> [Assigned task]:
Each line of the entries below that holds "MDKANISELIHFILQSIHLIKERFAPINSSDDFLANNDGLMRLDAISMRLQSIGEALKNIDKKERDFLLQVADKTYWSKIIKTREILTHHYIDIDAETIYDICSEKLDELEDNILKLQSKL" is needed, copied in full.

> [Information supplied]:
:::
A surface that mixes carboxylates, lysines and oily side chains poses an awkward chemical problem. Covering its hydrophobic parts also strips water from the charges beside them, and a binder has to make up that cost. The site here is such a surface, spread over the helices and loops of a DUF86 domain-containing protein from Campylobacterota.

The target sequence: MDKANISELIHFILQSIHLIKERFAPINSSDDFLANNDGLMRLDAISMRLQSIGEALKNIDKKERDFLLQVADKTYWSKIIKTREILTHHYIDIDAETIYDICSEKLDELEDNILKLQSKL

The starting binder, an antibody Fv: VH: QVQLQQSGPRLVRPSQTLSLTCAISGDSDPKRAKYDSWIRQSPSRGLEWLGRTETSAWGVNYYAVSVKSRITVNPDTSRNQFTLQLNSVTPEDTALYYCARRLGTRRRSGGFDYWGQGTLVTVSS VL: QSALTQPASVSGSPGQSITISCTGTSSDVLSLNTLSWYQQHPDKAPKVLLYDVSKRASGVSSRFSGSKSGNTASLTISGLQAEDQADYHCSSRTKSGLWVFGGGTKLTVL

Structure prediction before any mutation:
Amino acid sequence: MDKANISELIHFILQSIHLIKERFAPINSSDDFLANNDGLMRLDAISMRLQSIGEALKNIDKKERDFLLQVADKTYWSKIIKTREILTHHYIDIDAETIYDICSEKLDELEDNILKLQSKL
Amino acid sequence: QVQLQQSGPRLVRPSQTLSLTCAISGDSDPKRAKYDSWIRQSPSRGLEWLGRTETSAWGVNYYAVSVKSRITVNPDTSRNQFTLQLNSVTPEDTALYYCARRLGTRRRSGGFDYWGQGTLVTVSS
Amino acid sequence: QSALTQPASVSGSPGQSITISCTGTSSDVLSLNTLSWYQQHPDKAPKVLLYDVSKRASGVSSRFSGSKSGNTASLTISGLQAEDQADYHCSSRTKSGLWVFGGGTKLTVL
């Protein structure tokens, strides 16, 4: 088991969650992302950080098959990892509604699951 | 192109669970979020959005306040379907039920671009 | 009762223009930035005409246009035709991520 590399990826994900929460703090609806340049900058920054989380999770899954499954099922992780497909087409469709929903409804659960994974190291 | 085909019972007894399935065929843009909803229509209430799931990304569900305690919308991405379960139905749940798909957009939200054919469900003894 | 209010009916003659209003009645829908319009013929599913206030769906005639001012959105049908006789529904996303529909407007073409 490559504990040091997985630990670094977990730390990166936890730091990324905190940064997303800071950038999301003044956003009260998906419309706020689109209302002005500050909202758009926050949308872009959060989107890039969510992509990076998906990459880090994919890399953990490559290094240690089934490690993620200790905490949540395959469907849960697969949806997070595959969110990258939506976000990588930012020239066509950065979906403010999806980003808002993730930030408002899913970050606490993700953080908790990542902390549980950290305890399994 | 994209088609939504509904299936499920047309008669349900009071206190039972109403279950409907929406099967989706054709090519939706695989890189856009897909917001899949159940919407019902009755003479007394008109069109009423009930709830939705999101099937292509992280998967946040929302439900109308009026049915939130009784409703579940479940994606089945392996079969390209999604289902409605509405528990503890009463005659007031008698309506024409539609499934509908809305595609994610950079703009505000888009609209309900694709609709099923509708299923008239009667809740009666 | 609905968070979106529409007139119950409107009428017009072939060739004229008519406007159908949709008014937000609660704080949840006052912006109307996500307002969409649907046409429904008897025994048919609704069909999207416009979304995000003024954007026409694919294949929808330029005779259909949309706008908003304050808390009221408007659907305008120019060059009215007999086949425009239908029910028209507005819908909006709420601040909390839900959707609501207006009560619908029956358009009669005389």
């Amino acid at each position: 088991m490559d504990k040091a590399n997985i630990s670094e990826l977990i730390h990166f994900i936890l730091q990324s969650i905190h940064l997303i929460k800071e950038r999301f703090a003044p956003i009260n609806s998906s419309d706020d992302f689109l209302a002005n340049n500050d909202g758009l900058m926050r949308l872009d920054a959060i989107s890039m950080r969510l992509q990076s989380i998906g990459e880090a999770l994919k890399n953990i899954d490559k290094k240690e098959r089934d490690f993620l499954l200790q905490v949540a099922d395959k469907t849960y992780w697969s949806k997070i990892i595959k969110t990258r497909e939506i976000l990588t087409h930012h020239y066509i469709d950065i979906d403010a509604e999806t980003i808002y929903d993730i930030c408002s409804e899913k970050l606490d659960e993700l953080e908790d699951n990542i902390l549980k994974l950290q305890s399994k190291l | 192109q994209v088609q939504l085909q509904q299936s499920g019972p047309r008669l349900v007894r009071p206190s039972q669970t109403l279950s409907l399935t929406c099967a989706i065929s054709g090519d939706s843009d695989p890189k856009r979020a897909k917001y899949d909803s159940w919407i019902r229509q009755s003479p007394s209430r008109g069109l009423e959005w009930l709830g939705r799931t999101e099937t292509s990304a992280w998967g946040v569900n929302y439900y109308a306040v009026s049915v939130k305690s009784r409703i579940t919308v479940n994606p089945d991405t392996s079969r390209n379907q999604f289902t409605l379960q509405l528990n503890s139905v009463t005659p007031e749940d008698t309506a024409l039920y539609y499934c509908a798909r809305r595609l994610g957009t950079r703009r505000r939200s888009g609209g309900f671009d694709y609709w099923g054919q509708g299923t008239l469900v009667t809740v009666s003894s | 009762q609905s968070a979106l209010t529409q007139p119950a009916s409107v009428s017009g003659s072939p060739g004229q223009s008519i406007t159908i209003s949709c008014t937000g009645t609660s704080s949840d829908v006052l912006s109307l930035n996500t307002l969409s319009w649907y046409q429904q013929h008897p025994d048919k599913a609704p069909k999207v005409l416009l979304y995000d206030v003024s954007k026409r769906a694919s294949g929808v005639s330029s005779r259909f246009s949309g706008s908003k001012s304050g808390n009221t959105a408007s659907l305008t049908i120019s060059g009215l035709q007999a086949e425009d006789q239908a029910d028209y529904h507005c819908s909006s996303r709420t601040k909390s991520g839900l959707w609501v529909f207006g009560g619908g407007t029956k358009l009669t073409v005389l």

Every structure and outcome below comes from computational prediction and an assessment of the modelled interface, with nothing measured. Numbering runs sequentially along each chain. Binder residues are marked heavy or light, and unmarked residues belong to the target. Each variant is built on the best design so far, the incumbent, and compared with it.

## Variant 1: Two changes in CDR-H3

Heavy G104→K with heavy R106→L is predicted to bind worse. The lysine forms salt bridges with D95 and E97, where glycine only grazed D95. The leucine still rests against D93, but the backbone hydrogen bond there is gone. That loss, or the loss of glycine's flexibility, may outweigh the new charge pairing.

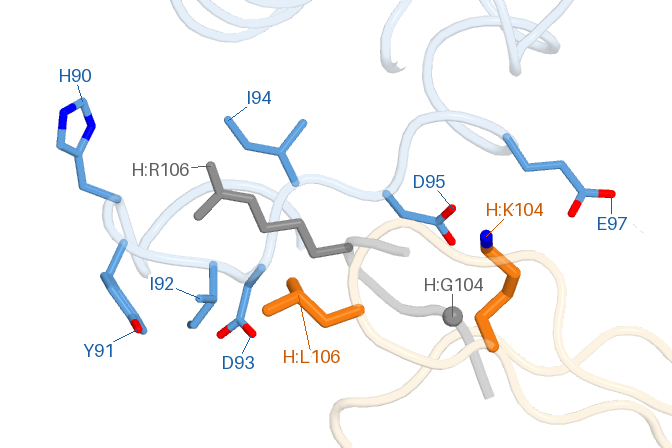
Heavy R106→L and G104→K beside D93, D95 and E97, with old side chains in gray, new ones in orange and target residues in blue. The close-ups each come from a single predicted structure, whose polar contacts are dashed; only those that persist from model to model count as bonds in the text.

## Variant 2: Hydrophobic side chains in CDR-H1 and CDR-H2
:::
> [Result of the task]:
The target sequence: MDKANISELIHFILQSIHLIKERFAPINSSDDFLANNDGLMRLDAISMRLQSIGEALKNIDKKERDFLLQVADKTYWSKIIKTREILTHHYIDIDAETIYDICSEKLDELEDNILKLQSKL
Amino acid sequence: MDKANISELIHFILQSIHLIKERFAPINSSDDFLANNDGLMRLDAISMRLQSIGEALKNIDKKERDFLLQVADKTYWSKIIKTREILTHHYIDIDAETIYDICSEKLDELEDNILKLQSKL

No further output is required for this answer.